第2章 金狼

作品:《三影云谣

    一路风驰电掣,从山里回到镇上。


    马蹄声停在一座气势森严的大宅前,她还恍惚未醒。


    尉迟宁安早已兴冲冲跳下马,直奔大门高喊:“爹!娘!快出来!看我们带了什么人回来!爹爹——娘亲——!”


    门前正扫地的仆人被这阵声势吓了一跳,连忙高声应道:“快去禀告老爷,彧少爷和安小姐回来了,还有一位贵客!”


    初朗随尉迟彧踏入门槛,抬眼一望,只见门前高高矗立着两杆旗杆,猩红战旗下金狼图案迎风猎猎,威势逼人。
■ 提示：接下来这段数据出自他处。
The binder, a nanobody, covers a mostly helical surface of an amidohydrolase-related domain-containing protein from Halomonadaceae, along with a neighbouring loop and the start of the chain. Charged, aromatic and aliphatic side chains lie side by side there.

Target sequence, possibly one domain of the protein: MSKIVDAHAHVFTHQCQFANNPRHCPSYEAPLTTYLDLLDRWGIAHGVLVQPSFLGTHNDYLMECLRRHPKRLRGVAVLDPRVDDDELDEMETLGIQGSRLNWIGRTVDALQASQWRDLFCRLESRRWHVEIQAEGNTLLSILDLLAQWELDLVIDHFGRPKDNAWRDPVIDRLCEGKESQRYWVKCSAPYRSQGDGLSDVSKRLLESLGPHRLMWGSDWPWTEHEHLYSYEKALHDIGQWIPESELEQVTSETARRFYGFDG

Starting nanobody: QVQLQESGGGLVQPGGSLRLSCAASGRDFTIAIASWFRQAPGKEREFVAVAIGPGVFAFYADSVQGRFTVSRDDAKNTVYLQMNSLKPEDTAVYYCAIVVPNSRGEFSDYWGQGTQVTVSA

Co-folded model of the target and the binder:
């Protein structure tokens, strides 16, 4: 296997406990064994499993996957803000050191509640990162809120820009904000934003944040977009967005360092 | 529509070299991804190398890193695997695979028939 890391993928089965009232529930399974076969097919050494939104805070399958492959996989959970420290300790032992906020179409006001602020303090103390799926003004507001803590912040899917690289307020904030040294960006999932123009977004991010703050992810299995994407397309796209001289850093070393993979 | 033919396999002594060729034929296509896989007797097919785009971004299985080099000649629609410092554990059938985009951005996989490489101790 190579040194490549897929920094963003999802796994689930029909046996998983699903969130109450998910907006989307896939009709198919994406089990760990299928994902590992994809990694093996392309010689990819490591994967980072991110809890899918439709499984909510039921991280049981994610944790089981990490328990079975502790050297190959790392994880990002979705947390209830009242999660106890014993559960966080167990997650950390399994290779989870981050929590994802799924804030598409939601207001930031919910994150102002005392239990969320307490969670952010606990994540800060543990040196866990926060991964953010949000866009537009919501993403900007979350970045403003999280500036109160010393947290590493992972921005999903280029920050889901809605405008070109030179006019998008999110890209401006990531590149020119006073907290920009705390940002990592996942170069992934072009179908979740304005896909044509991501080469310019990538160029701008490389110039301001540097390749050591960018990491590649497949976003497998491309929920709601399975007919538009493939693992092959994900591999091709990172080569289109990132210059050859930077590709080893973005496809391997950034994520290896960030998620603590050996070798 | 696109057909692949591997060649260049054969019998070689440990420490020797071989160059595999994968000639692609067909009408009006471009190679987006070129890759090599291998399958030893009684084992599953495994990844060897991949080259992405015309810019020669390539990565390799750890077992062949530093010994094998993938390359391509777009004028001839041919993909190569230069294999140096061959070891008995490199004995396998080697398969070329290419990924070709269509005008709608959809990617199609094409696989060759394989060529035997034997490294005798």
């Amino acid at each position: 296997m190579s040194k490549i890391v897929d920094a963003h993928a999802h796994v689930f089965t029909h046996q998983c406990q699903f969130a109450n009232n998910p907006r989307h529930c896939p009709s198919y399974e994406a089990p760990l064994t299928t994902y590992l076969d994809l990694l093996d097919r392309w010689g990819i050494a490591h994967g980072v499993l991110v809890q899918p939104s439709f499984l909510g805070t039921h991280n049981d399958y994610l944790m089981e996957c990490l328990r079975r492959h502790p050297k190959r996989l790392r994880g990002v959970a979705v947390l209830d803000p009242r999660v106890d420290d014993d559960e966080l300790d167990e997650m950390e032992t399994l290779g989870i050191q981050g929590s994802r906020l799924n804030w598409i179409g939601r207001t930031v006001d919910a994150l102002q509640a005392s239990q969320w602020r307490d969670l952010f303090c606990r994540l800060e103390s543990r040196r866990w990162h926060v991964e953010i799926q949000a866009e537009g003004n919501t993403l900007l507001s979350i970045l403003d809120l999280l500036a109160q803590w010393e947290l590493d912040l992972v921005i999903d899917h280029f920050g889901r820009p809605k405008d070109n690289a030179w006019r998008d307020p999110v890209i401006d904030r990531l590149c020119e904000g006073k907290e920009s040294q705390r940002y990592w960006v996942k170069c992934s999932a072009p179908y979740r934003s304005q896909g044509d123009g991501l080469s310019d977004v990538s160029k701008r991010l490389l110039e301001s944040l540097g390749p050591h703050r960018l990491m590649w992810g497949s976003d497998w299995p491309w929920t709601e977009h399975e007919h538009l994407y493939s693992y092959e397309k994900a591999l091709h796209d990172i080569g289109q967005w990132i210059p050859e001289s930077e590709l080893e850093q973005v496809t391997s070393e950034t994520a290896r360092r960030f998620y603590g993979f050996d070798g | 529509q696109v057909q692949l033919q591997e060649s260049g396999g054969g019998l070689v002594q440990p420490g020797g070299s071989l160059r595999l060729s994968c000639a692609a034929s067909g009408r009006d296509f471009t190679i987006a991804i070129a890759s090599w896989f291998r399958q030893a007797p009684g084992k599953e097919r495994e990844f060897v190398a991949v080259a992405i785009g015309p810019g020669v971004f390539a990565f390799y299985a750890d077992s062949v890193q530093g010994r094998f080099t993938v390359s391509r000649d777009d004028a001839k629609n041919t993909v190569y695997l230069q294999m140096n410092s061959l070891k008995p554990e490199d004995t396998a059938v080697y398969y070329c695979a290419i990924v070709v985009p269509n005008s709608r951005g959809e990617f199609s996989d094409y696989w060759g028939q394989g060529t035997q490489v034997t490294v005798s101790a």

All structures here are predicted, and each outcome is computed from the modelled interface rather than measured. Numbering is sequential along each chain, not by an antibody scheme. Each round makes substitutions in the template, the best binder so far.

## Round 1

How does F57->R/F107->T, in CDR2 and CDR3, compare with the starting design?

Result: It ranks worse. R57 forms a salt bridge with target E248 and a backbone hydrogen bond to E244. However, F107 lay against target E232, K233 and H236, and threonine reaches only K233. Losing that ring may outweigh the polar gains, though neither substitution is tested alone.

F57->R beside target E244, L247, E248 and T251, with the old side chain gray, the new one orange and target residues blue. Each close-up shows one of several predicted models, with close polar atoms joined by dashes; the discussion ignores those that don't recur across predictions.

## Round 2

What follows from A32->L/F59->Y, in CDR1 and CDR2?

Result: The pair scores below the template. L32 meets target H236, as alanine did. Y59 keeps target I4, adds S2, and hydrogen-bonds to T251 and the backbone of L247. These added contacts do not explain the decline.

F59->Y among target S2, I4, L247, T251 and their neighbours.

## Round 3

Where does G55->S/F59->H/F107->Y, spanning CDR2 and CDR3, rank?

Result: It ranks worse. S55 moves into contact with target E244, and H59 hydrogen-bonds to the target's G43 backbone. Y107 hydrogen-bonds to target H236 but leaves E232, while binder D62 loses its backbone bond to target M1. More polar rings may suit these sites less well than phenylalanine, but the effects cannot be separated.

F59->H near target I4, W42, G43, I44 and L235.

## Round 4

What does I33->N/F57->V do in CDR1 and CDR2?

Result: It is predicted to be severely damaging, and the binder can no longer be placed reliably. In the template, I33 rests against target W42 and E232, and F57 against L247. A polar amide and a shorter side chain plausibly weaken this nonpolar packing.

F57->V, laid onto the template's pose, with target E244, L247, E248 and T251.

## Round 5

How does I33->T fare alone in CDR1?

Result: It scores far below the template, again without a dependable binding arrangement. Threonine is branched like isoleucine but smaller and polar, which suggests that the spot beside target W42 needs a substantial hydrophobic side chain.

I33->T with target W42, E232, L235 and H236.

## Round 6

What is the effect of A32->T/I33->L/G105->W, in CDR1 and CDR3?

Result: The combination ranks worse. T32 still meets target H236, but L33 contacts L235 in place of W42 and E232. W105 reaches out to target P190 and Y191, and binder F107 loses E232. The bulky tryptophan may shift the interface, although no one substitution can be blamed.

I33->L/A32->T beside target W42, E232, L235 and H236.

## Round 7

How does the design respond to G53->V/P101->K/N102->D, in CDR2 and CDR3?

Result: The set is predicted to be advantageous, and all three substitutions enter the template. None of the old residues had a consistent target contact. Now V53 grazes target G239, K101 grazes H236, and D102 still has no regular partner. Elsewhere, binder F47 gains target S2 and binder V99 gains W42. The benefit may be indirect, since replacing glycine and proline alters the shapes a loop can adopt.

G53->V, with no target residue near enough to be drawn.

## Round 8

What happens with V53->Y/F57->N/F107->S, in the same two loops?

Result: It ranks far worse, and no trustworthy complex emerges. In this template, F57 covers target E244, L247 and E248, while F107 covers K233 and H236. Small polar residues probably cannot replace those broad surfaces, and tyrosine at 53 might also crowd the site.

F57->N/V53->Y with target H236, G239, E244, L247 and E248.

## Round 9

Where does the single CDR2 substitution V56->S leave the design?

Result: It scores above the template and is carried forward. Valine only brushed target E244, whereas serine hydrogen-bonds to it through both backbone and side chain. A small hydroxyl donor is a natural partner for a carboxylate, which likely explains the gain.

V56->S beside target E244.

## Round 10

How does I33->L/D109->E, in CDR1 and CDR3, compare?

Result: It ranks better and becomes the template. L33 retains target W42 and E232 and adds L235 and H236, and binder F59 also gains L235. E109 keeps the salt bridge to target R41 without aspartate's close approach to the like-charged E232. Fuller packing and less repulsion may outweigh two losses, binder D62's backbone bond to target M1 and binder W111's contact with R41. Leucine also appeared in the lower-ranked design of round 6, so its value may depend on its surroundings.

    那不是寻常家宅会有的旗帜,而是镇国将军尉迟氏的军旗。


    初朗怔了片刻,望向他,声音几不可闻:“你……是镇国将军尉迟彧?”


    尉迟彧唇角微扬,微微颔首,算是默认。


    她脑中一震,心头微微发紧。刚才太过沉浸于钻研那奇异脉理,竟未细想。其实早在听见“尉迟”这个姓氏时,她就该察觉,眼前之人,出身列朝堂之将门世家——尉迟氏。


    此时,一身墨绿戎袍、鬓边霜白的老将军尉迟鸿仁大步走出,目光如鹰,神色肃穆。尉迟夫人孙五娘紧随其后,身着春色烟罗。


    “安儿喊什么呢?是谁来了?”


    “娘我跟你说,哥哥他刚才差点死了!我们山上打猎时他突然……”宁安忽然压低声音,嘴唇紧抿出“发病”二字。


    孙夫人脸色一变,立刻挥手驱退下人,只留一名老仆随行:“老韩,带两位进内厅。”


    这时,一名家仆快步赶来,双手呈上一封信件,低声禀道:“少爷,营中送来急信。”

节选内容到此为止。